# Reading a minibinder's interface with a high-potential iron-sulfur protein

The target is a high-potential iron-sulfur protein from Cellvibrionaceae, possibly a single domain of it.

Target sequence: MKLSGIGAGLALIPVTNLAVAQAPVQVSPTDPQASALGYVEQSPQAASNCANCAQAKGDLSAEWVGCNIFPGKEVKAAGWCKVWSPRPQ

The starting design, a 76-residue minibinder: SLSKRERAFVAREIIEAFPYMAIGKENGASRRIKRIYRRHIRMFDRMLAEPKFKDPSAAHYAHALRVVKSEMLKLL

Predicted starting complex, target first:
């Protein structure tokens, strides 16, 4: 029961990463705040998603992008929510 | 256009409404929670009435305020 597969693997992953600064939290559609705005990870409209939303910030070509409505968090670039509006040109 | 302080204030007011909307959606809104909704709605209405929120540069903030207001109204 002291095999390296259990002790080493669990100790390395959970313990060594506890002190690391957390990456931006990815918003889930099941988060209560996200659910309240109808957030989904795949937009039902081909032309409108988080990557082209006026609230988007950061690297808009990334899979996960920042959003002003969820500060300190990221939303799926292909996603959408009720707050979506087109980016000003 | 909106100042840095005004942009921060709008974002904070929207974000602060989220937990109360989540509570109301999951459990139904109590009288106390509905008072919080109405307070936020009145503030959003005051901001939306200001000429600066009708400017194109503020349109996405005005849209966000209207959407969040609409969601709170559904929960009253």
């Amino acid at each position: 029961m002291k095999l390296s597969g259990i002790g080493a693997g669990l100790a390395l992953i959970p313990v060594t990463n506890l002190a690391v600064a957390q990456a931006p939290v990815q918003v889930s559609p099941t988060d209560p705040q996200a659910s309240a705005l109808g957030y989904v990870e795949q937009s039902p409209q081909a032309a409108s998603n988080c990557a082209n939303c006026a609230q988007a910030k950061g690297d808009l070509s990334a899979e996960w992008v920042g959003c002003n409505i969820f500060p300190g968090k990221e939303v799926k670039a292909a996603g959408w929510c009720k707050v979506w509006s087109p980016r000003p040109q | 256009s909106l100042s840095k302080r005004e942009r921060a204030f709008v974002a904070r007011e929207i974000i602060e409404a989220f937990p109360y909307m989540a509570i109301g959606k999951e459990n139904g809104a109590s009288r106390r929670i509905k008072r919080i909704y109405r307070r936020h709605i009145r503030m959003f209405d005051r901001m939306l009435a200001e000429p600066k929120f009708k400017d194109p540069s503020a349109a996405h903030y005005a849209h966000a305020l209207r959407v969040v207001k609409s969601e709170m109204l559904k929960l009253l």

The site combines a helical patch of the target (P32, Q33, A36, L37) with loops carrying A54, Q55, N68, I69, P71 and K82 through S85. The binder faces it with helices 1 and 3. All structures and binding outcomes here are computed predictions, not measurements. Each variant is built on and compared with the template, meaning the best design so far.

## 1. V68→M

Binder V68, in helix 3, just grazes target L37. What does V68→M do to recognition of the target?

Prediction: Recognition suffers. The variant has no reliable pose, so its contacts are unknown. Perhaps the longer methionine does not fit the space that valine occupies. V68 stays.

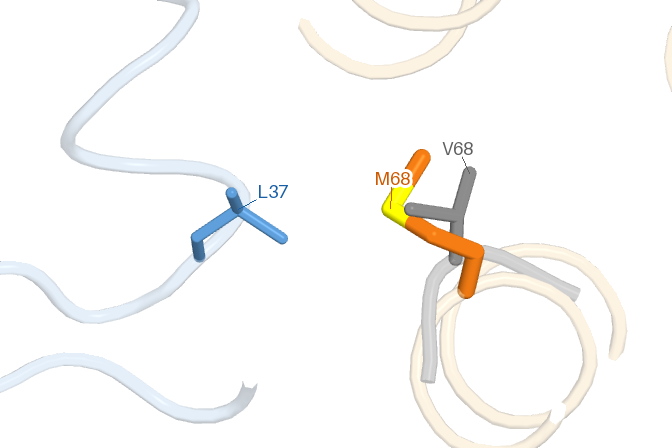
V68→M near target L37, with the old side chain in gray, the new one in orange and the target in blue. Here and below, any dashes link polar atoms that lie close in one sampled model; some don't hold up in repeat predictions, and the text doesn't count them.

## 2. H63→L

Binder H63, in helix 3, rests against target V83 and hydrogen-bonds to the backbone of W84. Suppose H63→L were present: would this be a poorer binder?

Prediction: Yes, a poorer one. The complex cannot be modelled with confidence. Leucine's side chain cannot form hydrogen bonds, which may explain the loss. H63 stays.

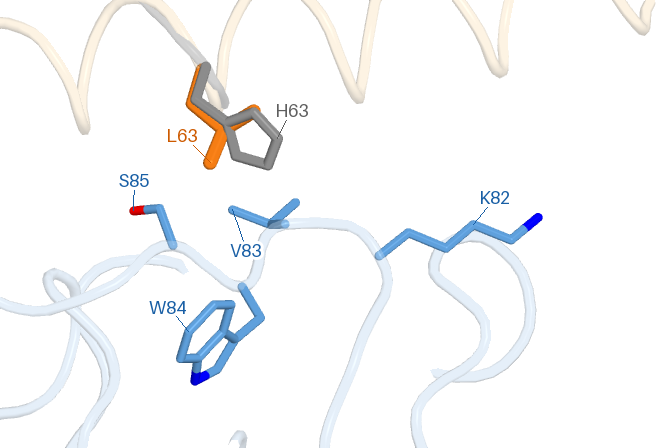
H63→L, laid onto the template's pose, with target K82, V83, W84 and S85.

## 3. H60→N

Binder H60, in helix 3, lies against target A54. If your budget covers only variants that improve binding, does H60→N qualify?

_What is required_
If an entry above holds a picture, omit the picture but retype everything else exactly.

_Response to the task_
# Reading a minibinder's interface with a high-potential iron-sulfur protein

The target is a high-potential iron-sulfur protein from Cellvibrionaceae, possibly a single domain of it.

Target sequence: MKLSGIGAGLALIPVTNLAVAQAPVQVSPTDPQASALGYVEQSPQAASNCANCAQAKGDLSAEWVGCNIFPGKEVKAAGWCKVWSPRPQ

The starting design, a 76-residue minibinder: SLSKRERAFVAREIIEAFPYMAIGKENGASRRIKRIYRRHIRMFDRMLAEPKFKDPSAAHYAHALRVVKSEMLKLL

Predicted starting complex, target first:
């Protein structure tokens, strides 16, 4: 029961990463705040998603992008929510 | 256009409404929670009435305020 597969693997992953600064939290559609705005990870409209939303910030070509409505968090670039509006040109 | 302080204030007011909307959606809104909704709605209405929120540069903030207001109204 002291095999390296259990002790080493669990100790390395959970313990060594506890002190690391957390990456931006990815918003889930099941988060209560996200659910309240109808957030989904795949937009039902081909032309409108988080990557082209006026609230988007950061690297808009990334899979996960920042959003002003969820500060300190990221939303799926292909996603959408009720707050979506087109980016000003 | 909106100042840095005004942009921060709008974002904070929207974000602060989220937990109360989540509570109301999951459990139904109590009288106390509905008072919080109405307070936020009145503030959003005051901001939306200001000429600066009708400017194109503020349109996405005005849209966000209207959407969040609409969601709170559904929960009253």
């Amino acid at each position: 029961m002291k095999l390296s597969g259990i002790g080493a693997g669990l100790a390395l992953i959970p313990v060594t990463n506890l002190a690391v600064a957390q990456a931006p939290v990815q918003v889930s559609p099941t988060d209560p705040q996200a659910s309240a705005l109808g957030y989904v990870e795949q937009s039902p409209q081909a032309a409108s998603n988080c990557a082209n939303c006026a609230q988007a910030k950061g690297d808009l070509s990334a899979e996960w992008v920042g959003c002003n409505i969820f500060p300190g968090k990221e939303v799926k670039a292909a996603g959408w929510c009720k707050v979506w509006s087109p980016r000003p040109q | 256009s909106l100042s840095k302080r005004e942009r921060a204030f709008v974002a904070r007011e929207i974000i602060e409404a989220f937990p109360y909307m989540a509570i109301g959606k999951e459990n139904g809104a109590s009288r106390r929670i509905k008072r919080i909704y109405r307070r936020h709605i009145r503030m959003f209405d005051r901001m939306l009435a200001e000429p600066k929120f009708k400017d194109p540069s503020a349109a996405h903030y005005a849209h966000a305020l209207r959407v969040v207001k609409s969601e709170m109204l559904k929960l009253l």

The site combines a helical patch of the target (P32, Q33, A36, L37) with loops carrying A54, Q55, N68, I69, P71 and K82 through S85. The binder faces it with helices 1 and 3. All structures and binding outcomes here are computed predictions, not measurements. Each variant is built on and compared with the template, meaning the best design so far.

## 1. V68→M

Binder V68, in helix 3, just grazes target L37. What does V68→M do to recognition of the target?

Prediction: Recognition suffers. The variant has no reliable pose, so its contacts are unknown. Perhaps the longer methionine does not fit the space that valine occupies. V68 stays.

V68→M near target L37, with the old side chain in gray, the new one in orange and the target in blue. Here and below, any dashes link polar atoms that lie close in one sampled model; some don't hold up in repeat predictions, and the text doesn't count them.

## 2. H63→L

Binder H63, in helix 3, rests against target V83 and hydrogen-bonds to the backbone of W84. Suppose H63→L were present: would this be a poorer binder?

Prediction: Yes, a poorer one. The complex cannot be modelled with confidence. Leucine's side chain cannot form hydrogen bonds, which may explain the loss. H63 stays.

H63→L, laid onto the template's pose, with target K82, V83, W84 and S85.

## 3. H60→N

Binder H60, in helix 3, lies against target A54. If your budget covers only variants that improve binding, does H60→N qualify?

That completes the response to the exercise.